Istanbul, Turkey - Turkey's Prime Minister Recep Tayyip Erdogan opened an unusual conference of Jewish, Christian and Muslim religious leaders with a call for interreligious cooperation.
"Our differences are not inevitably pushing us toward a clash; they must not," Erdogan said Sunday. "To those wishing for a clash of civilizations we must be able to say this: no to a clash of civilizations, yes to an alliance of civilizations."
On Oct. 3, Turkey begins negotiations to join the European Union, in which it would be the only Muslim member. Erdogan says Turkey, an officially secular country that is 99 percent Muslim, can play a key role in interfaith dialogue.

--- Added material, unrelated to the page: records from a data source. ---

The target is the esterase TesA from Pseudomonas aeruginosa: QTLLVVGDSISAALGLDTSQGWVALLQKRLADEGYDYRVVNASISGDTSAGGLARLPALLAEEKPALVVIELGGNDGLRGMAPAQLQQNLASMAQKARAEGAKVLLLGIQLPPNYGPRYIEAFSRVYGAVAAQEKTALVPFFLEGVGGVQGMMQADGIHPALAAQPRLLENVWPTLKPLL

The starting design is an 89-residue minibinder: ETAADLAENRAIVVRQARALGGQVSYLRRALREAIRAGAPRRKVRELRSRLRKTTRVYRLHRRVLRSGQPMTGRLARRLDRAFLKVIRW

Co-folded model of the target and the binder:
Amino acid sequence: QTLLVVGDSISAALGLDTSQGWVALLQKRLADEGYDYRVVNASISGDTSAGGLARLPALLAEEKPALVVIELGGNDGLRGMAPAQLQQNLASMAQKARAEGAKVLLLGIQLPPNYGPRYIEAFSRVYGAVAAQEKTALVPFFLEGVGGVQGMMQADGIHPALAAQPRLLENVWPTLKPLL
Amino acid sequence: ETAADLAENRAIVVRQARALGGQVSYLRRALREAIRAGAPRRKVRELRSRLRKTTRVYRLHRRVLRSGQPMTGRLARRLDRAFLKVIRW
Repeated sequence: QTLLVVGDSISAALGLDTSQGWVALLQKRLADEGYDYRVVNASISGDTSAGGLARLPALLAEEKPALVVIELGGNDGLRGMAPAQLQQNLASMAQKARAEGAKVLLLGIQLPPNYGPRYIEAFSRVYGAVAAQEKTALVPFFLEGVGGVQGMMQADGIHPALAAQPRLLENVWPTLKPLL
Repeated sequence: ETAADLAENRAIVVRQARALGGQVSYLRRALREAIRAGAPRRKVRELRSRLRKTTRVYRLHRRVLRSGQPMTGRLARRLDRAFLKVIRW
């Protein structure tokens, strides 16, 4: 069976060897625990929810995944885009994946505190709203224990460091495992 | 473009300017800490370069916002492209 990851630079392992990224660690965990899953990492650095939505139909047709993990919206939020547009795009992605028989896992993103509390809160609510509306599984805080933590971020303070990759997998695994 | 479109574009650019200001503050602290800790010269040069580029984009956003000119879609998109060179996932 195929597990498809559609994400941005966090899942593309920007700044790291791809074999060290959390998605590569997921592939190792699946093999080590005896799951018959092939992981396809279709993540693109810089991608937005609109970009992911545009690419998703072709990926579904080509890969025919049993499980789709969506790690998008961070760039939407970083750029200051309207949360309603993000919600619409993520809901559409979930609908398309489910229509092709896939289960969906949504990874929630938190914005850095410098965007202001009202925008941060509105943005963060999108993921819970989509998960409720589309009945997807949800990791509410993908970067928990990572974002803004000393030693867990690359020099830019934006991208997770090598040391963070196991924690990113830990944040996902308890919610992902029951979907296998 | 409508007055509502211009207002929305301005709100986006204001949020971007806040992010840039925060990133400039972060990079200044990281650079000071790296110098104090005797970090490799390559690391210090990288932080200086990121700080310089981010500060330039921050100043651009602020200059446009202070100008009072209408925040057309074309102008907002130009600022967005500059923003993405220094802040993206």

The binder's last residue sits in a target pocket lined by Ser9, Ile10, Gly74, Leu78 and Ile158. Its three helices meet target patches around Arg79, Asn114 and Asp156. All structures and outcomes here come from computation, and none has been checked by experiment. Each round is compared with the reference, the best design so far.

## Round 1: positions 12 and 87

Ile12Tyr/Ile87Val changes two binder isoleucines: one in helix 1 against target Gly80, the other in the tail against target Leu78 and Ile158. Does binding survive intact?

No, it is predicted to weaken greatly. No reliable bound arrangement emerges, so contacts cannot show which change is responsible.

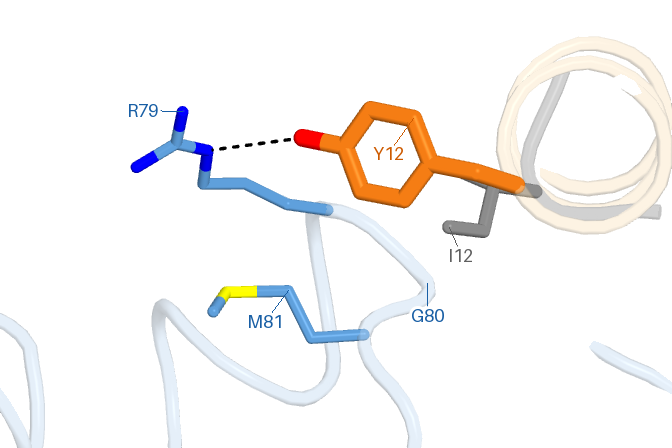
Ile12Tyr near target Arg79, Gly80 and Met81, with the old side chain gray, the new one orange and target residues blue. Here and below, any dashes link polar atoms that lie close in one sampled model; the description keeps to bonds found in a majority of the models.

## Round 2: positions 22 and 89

The 2,000 delegates visiting southeastern Hatay near the Syrian border included Orthodox Ecumenical Patriarch Bartholomew I, Turkey's chief rabbi, the nation's Armenian patriarch and the government's religious affairs minister.
Pope Benedict XVI did not accept an invitation but sent official representatives. An interfaith conference at the Vatican overlapped with the gathering in Turkey.
Erdogan and the prime minister of predominantly Roman Catholic Spain plan to chair a United Nations project, "The Alliance of Civilizations," to foster further interreligious dialogue.